The just revealed mascots of the Paris 2024 Olympics are supposed to look like the Phrygian cap worn by Marianne, the national personification of the French Republic, liberty, equality, fraternity and reason, and the Goddess of Liberty.
Mais, uh, non.
Quentin Girard in Libération wrote that having a clitoris as the French Olympic mascot was very good news. Finally, the French population “at last understood what one looks like.” And “from a political point of view, it’s not a bad thing that Paris lets go of its eternal phallic Eiffel Tower…”
Angle 5: Proust at the TGB
On the occasion of the hundredth anniversary of Marcel Proust's death, the BnF has an exhibition up called MARCEL PROUST: La fabrique de l’œuvre (The making of the work) which they’re calling a “true journey” through the author’s opus, À la recherche du temps perdu (In Search of Lost Time). The show contains 370 documents - manuscripts, paintings, photographs, objects, costumes - from the Library's Proust collection and other collections. Including this lovely snap of Countess Greffulhe, née Elisabeth de Caraman-Chimay (1860-1952), the queen of Belle Epoque salons and the inspiration for the Duchess Oriane de Guermantes.
The show also displays Proust’s “paperoles’”, accordion-like paper strips on which he wrote earlier drafts of the story, including this one, which is nearly 2m.

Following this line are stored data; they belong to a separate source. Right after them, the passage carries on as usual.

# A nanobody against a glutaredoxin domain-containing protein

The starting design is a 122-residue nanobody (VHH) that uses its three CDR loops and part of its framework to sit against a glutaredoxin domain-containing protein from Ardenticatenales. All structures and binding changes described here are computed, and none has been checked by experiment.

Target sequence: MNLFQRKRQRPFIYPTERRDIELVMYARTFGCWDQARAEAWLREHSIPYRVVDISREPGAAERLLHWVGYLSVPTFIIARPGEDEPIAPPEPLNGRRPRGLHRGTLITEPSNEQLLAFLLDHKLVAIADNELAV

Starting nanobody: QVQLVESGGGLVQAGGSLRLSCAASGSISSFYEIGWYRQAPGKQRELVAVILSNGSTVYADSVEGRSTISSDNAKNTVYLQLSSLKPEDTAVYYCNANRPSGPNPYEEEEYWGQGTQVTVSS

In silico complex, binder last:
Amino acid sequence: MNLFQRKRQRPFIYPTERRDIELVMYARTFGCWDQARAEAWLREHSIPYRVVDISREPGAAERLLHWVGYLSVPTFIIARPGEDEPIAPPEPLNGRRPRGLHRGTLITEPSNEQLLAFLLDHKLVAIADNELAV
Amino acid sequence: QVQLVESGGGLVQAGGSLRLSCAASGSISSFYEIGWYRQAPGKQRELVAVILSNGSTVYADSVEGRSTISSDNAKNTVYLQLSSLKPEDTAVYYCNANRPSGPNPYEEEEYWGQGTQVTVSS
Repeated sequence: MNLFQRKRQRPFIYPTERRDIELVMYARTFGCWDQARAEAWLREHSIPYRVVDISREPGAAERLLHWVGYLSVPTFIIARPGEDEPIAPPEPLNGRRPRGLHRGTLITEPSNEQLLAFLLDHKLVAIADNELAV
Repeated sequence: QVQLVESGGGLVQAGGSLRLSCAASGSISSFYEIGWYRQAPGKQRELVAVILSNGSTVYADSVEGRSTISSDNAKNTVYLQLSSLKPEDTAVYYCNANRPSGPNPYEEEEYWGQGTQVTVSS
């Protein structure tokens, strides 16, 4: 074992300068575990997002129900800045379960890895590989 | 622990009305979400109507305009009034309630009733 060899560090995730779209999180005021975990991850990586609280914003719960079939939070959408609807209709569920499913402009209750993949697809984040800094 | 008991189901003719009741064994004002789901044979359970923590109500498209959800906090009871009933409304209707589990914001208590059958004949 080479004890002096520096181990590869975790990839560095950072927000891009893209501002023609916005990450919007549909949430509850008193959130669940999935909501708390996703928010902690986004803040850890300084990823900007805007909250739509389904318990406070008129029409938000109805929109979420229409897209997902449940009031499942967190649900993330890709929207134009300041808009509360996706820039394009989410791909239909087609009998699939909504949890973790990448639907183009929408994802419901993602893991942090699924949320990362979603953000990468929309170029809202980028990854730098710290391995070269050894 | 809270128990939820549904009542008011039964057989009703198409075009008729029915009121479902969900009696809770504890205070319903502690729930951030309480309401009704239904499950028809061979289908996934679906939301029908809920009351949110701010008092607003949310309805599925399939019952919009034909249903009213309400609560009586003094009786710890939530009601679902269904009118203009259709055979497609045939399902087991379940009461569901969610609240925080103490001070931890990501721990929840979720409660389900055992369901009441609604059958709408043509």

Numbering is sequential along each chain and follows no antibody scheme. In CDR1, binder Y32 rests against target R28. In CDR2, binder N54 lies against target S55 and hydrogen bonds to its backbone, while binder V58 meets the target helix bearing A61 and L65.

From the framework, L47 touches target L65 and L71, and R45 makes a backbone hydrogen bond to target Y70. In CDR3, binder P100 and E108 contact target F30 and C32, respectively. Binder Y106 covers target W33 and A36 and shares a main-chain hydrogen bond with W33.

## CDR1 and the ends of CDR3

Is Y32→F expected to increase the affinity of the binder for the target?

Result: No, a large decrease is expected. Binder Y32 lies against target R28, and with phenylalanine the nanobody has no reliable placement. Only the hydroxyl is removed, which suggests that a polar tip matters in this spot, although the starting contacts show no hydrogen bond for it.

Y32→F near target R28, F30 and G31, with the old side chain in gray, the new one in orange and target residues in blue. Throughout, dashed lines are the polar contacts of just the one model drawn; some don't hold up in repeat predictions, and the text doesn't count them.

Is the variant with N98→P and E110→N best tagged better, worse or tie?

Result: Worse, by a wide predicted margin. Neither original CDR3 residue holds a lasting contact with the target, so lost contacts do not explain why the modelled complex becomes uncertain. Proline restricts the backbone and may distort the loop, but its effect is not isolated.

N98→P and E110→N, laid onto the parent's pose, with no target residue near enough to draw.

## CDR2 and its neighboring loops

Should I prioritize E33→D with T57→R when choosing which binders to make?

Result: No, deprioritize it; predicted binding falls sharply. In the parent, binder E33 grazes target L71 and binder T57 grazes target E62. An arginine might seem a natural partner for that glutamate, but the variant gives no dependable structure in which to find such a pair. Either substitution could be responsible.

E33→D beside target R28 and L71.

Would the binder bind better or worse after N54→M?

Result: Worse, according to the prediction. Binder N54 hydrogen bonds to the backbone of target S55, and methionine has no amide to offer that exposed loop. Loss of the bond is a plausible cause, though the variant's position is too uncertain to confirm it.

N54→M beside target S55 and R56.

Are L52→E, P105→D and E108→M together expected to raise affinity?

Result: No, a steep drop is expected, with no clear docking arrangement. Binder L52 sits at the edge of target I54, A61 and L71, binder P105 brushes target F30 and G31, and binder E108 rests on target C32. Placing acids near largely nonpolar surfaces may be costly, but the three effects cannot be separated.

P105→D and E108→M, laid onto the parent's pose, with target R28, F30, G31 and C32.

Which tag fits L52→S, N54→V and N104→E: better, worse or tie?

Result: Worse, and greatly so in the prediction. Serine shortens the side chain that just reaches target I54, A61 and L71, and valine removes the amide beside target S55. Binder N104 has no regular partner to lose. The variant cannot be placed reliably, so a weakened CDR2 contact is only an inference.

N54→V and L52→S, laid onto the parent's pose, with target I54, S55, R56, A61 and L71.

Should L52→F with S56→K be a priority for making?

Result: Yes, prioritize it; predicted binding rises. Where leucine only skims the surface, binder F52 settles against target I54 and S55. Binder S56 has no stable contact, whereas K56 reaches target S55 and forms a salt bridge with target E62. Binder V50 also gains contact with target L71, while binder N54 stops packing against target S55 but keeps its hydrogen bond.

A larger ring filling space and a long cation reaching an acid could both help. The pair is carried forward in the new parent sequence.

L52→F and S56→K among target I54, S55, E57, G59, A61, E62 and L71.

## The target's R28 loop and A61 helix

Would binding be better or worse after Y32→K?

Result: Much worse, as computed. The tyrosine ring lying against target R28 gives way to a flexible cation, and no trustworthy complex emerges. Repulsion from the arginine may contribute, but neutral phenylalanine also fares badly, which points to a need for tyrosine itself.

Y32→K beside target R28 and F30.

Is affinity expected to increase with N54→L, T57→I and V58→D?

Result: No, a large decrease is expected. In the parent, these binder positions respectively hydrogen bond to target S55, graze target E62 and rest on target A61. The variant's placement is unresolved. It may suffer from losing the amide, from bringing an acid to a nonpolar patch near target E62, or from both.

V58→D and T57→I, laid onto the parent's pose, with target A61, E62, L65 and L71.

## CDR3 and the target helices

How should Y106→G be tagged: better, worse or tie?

On one of these drafts, Proust’s famous madeleine, the aroma of which, in the final version, kicks his memories of childhood into top gear, was a mere morsel of stale bread (pain rassis). In another a piece of toast (pain grillé). And in a third, a dry baby biscuit.
Angle 6: “Blind Spots”
277 cyclists have been killed in Paris this year so far by truck, bus and car drivers.